Santorum: Rising Gas Prices Led to Recession
Rick Santorum offered a unique theory to what caused the recession: rising gas prices.
At a campaign stop in Lansing, Michigan on Wednesday, the GOP presidential hopeful said it was high costs at the pump, not just the sketchy Wall Street trades and resulting collapse of the housing market in 2008, that led the economy into a slump.
We need to look at the situation with gas prices today, Santorum said, according to CNN. We went into a recession in 2008 because of gasoline prices. The bubble burst in housing because people couldn't pay their mortgages because they were looking at $4 gasoline.

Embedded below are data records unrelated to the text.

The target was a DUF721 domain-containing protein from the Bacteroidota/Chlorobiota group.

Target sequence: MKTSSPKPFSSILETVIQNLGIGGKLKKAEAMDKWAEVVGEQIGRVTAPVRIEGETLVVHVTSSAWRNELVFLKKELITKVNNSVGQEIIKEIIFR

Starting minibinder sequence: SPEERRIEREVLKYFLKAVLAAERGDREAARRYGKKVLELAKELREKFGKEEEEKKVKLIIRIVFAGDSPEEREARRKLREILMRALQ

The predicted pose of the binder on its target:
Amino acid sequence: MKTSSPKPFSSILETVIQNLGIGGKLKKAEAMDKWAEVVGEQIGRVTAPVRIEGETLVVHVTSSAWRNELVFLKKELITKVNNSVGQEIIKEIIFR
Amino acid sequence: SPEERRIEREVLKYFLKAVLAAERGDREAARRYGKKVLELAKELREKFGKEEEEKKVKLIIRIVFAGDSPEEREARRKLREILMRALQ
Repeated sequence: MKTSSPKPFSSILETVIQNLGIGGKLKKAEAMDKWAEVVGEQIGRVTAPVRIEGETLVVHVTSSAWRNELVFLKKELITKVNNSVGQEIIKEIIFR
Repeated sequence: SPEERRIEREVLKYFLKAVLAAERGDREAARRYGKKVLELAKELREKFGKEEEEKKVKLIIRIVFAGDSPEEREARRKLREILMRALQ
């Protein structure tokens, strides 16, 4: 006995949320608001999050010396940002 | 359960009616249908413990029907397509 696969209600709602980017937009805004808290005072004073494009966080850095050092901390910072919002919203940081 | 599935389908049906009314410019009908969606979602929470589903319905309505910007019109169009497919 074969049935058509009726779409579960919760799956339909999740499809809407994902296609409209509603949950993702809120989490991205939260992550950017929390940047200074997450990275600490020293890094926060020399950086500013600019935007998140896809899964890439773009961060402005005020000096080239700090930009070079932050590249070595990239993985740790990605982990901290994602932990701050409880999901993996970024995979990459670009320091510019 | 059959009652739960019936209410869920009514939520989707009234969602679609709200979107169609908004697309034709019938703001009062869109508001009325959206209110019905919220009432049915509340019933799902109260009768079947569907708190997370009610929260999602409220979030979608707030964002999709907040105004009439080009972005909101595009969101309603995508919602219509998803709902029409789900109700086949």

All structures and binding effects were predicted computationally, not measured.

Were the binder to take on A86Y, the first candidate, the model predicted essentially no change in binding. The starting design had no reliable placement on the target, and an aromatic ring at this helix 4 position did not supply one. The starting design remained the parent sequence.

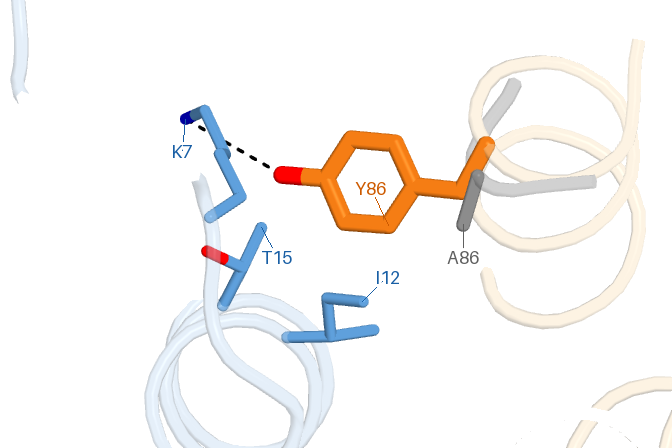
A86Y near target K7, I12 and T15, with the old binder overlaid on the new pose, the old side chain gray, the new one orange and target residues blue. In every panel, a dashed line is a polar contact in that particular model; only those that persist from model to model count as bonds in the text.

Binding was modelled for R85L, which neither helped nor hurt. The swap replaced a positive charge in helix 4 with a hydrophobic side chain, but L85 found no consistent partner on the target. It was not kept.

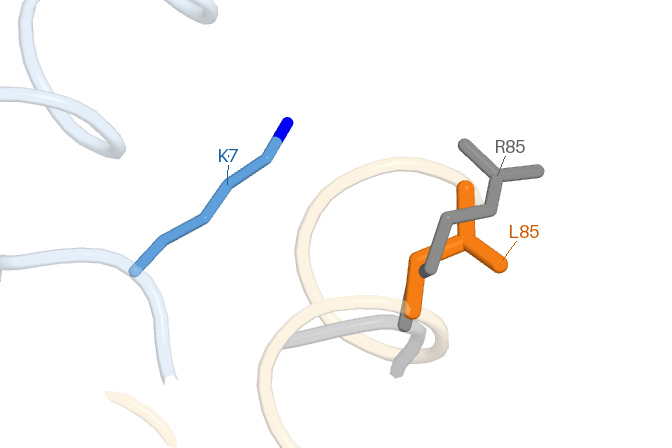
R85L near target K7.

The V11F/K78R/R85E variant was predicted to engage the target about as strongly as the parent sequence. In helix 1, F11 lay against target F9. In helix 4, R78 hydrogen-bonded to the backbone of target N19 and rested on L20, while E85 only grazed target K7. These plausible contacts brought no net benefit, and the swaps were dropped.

Look at what happened. Economic decline, the former Pennsylvania senator continued. Here we are again. Trying to struggle out of a recession with Barack Obama and the federal government on the backs of business, not letting them grow. And now we have energy prices again, why? Because of government policy.
Santorum later clarified his statement to reporters, saying he meant gas prices was a factor in the crisis and not the cause.
Most economists attribute the economic recession to a combination the 2008 financial crisis and collapse of the housing market. A 2010 paper by James Hamilton, however, argues that most post-World War II recessions were always preceded by the sharp increase of oil prices.
The Washington Post's Brad Plumer argues that although Santorum may be on to something, the timing is not on his side--the recession officially started in 2007.
Fortunately, there are a few differences between our current situation and 2008, Plumer wrote. Oil prices may be high these days, but this isn't a sudden upward jolt - prices were high for much of 2011. Researchers at the Stanford Energy Modeling Forum have found that the economy can adjust to steady, gradual increases in the price of crude better than wild swings.